##### Supplied material
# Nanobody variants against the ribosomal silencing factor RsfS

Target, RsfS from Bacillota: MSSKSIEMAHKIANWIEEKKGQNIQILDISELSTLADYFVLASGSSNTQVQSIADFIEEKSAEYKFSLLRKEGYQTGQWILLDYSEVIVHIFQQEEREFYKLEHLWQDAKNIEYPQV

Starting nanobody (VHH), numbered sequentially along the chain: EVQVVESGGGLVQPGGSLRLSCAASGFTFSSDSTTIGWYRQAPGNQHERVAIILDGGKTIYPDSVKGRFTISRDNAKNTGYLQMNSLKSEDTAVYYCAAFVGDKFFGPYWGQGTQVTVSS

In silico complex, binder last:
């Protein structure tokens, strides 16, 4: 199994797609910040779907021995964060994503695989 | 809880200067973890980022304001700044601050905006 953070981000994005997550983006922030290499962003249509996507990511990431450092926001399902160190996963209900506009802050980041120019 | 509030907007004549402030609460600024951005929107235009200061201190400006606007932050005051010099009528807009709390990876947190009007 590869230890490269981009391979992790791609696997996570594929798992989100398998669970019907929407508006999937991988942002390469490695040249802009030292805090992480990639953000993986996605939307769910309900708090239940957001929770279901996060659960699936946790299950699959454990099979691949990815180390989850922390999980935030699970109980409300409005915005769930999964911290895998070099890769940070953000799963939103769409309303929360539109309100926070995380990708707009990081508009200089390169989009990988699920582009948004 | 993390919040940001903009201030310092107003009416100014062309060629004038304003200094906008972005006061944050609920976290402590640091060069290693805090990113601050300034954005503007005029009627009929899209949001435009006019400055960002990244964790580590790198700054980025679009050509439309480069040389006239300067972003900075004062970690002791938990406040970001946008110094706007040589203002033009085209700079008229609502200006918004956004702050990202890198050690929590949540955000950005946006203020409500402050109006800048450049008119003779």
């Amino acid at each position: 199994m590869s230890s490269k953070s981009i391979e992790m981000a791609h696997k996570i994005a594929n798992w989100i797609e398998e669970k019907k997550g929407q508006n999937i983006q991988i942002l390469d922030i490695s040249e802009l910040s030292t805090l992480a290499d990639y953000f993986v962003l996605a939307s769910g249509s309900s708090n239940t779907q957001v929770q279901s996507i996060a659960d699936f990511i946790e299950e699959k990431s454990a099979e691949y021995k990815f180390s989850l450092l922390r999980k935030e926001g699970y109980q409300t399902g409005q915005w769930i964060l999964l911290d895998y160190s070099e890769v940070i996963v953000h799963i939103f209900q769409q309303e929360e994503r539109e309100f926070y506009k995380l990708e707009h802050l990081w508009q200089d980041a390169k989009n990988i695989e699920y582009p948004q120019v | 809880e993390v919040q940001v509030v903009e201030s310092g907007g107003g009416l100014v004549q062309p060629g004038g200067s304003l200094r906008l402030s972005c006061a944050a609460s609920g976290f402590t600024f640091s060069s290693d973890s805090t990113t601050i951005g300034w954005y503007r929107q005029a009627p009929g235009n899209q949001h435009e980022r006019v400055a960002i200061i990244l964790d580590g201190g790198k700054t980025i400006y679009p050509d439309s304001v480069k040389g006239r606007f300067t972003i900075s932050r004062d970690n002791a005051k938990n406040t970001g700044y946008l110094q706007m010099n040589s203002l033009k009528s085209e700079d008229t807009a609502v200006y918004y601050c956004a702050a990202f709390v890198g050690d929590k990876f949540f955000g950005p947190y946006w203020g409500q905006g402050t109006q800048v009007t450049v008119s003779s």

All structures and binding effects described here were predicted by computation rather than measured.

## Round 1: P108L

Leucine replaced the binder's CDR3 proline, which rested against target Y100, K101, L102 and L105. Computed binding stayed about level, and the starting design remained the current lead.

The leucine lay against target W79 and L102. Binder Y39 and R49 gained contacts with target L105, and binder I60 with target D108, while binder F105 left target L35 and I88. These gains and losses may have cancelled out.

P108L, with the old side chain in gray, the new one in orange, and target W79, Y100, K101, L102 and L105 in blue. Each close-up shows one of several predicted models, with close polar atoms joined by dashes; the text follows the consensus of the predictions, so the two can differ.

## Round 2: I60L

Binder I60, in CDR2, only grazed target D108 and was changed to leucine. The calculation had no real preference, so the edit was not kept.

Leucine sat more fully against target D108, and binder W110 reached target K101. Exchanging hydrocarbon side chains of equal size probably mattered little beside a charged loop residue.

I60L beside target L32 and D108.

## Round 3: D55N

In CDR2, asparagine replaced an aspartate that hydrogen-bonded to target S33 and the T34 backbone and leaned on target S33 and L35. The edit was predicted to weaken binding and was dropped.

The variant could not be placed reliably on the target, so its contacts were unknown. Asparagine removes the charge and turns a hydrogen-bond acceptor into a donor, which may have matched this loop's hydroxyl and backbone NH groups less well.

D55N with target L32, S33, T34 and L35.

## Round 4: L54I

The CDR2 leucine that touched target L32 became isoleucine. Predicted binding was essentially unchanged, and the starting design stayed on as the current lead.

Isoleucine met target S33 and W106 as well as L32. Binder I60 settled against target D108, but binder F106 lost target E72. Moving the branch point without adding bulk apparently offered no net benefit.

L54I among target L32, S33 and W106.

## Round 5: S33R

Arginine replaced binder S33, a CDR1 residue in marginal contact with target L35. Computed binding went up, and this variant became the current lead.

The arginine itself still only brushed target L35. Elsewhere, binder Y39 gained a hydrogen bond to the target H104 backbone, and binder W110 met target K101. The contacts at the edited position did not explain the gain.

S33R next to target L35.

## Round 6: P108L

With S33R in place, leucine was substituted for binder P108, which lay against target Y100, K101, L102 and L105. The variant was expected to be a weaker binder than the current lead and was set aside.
##########
**Problem to work on**
Copy each record from above exactly, and include every line.

**Response box**
# Nanobody variants against the ribosomal silencing factor RsfS

Target, RsfS from Bacillota: MSSKSIEMAHKIANWIEEKKGQNIQILDISELSTLADYFVLASGSSNTQVQSIADFIEEKSAEYKFSLLRKEGYQTGQWILLDYSEVIVHIFQQEEREFYKLEHLWQDAKNIEYPQV

Starting nanobody (VHH), numbered sequentially along the chain: EVQVVESGGGLVQPGGSLRLSCAASGFTFSSDSTTIGWYRQAPGNQHERVAIILDGGKTIYPDSVKGRFTISRDNAKNTGYLQMNSLKSEDTAVYYCAAFVGDKFFGPYWGQGTQVTVSS

In silico complex, binder last:
């Protein structure tokens, strides 16, 4: 199994797609910040779907021995964060994503695989 | 809880200067973890980022304001700044601050905006 953070981000994005997550983006922030290499962003249509996507990511990431450092926001399902160190996963209900506009802050980041120019 | 509030907007004549402030609460600024951005929107235009200061201190400006606007932050005051010099009528807009709390990876947190009007 590869230890490269981009391979992790791609696997996570594929798992989100398998669970019907929407508006999937991988942002390469490695040249802009030292805090992480990639953000993986996605939307769910309900708090239940957001929770279901996060659960699936946790299950699959454990099979691949990815180390989850922390999980935030699970109980409300409005915005769930999964911290895998070099890769940070953000799963939103769409309303929360539109309100926070995380990708707009990081508009200089390169989009990988699920582009948004 | 993390919040940001903009201030310092107003009416100014062309060629004038304003200094906008972005006061944050609920976290402590640091060069290693805090990113601050300034954005503007005029009627009929899209949001435009006019400055960002990244964790580590790198700054980025679009050509439309480069040389006239300067972003900075004062970690002791938990406040970001946008110094706007040589203002033009085209700079008229609502200006918004956004702050990202890198050690929590949540955000950005946006203020409500402050109006800048450049008119003779």
């Amino acid at each position: 199994m590869s230890s490269k953070s981009i391979e992790m981000a791609h696997k996570i994005a594929n798992w989100i797609e398998e669970k019907k997550g929407q508006n999937i983006q991988i942002l390469d922030i490695s040249e802009l910040s030292t805090l992480a290499d990639y953000f993986v962003l996605a939307s769910g249509s309900s708090n239940t779907q957001v929770q279901s996507i996060a659960d699936f990511i946790e299950e699959k990431s454990a099979e691949y021995k990815f180390s989850l450092l922390r999980k935030e926001g699970y109980q409300t399902g409005q915005w769930i964060l999964l911290d895998y160190s070099e890769v940070i996963v953000h799963i939103f209900q769409q309303e929360e994503r539109e309100f926070y506009k995380l990708e707009h802050l990081w508009q200089d980041a390169k989009n990988i695989e699920y582009p948004q120019v | 809880e993390v919040q940001v509030v903009e201030s310092g907007g107003g009416l100014v004549q062309p060629g004038g200067s304003l200094r906008l402030s972005c006061a944050a609460s609920g976290f402590t600024f640091s060069s290693d973890s805090t990113t601050i951005g300034w954005y503007r929107q005029a009627p009929g235009n899209q949001h435009e980022r006019v400055a960002i200061i990244l964790d580590g201190g790198k700054t980025i400006y679009p050509d439309s304001v480069k040389g006239r606007f300067t972003i900075s932050r004062d970690n002791a005051k938990n406040t970001g700044y946008l110094q706007m010099n040589s203002l033009k009528s085209e700079d008229t807009a609502v200006y918004y601050c956004a702050a990202f709390v890198g050690d929590k990876f949540f955000g950005p947190y946006w203020g409500q905006g402050t109006q800048v009007t450049v008119s003779s």

All structures and binding effects described here were predicted by computation rather than measured.

## Round 1: P108L

Leucine replaced the binder's CDR3 proline, which rested against target Y100, K101, L102 and L105. Computed binding stayed about level, and the starting design remained the current lead.

The leucine lay against target W79 and L102. Binder Y39 and R49 gained contacts with target L105, and binder I60 with target D108, while binder F105 left target L35 and I88. These gains and losses may have cancelled out.

P108L, with the old side chain in gray, the new one in orange, and target W79, Y100, K101, L102 and L105 in blue. Each close-up shows one of several predicted models, with close polar atoms joined by dashes; the text follows the consensus of the predictions, so the two can differ.

## Round 2: I60L

Binder I60, in CDR2, only grazed target D108 and was changed to leucine. The calculation had no real preference, so the edit was not kept.

Leucine sat more fully against target D108, and binder W110 reached target K101. Exchanging hydrocarbon side chains of equal size probably mattered little beside a charged loop residue.

I60L beside target L32 and D108.

## Round 3: D55N

In CDR2, asparagine replaced an aspartate that hydrogen-bonded to target S33 and the T34 backbone and leaned on target S33 and L35. The edit was predicted to weaken binding and was dropped.

The variant could not be placed reliably on the target, so its contacts were unknown. Asparagine removes the charge and turns a hydrogen-bond acceptor into a donor, which may have matched this loop's hydroxyl and backbone NH groups less well.

D55N with target L32, S33, T34 and L35.

## Round 4: L54I

The CDR2 leucine that touched target L32 became isoleucine. Predicted binding was essentially unchanged, and the starting design stayed on as the current lead.

Isoleucine met target S33 and W106 as well as L32. Binder I60 settled against target D108, but binder F106 lost target E72. Moving the branch point without adding bulk apparently offered no net benefit.

L54I among target L32, S33 and W106.

## Round 5: S33R

Arginine replaced binder S33, a CDR1 residue in marginal contact with target L35. Computed binding went up, and this variant became the current lead.

The arginine itself still only brushed target L35. Elsewhere, binder Y39 gained a hydrogen bond to the target H104 backbone, and binder W110 met target K101. The contacts at the edited position did not explain the gain.

S33R next to target L35.

## Round 6: P108L

With S33R in place, leucine was substituted for binder P108, which lay against target Y100, K101, L102 and L105. The variant was expected to be a weaker binder than the current lead and was set aside.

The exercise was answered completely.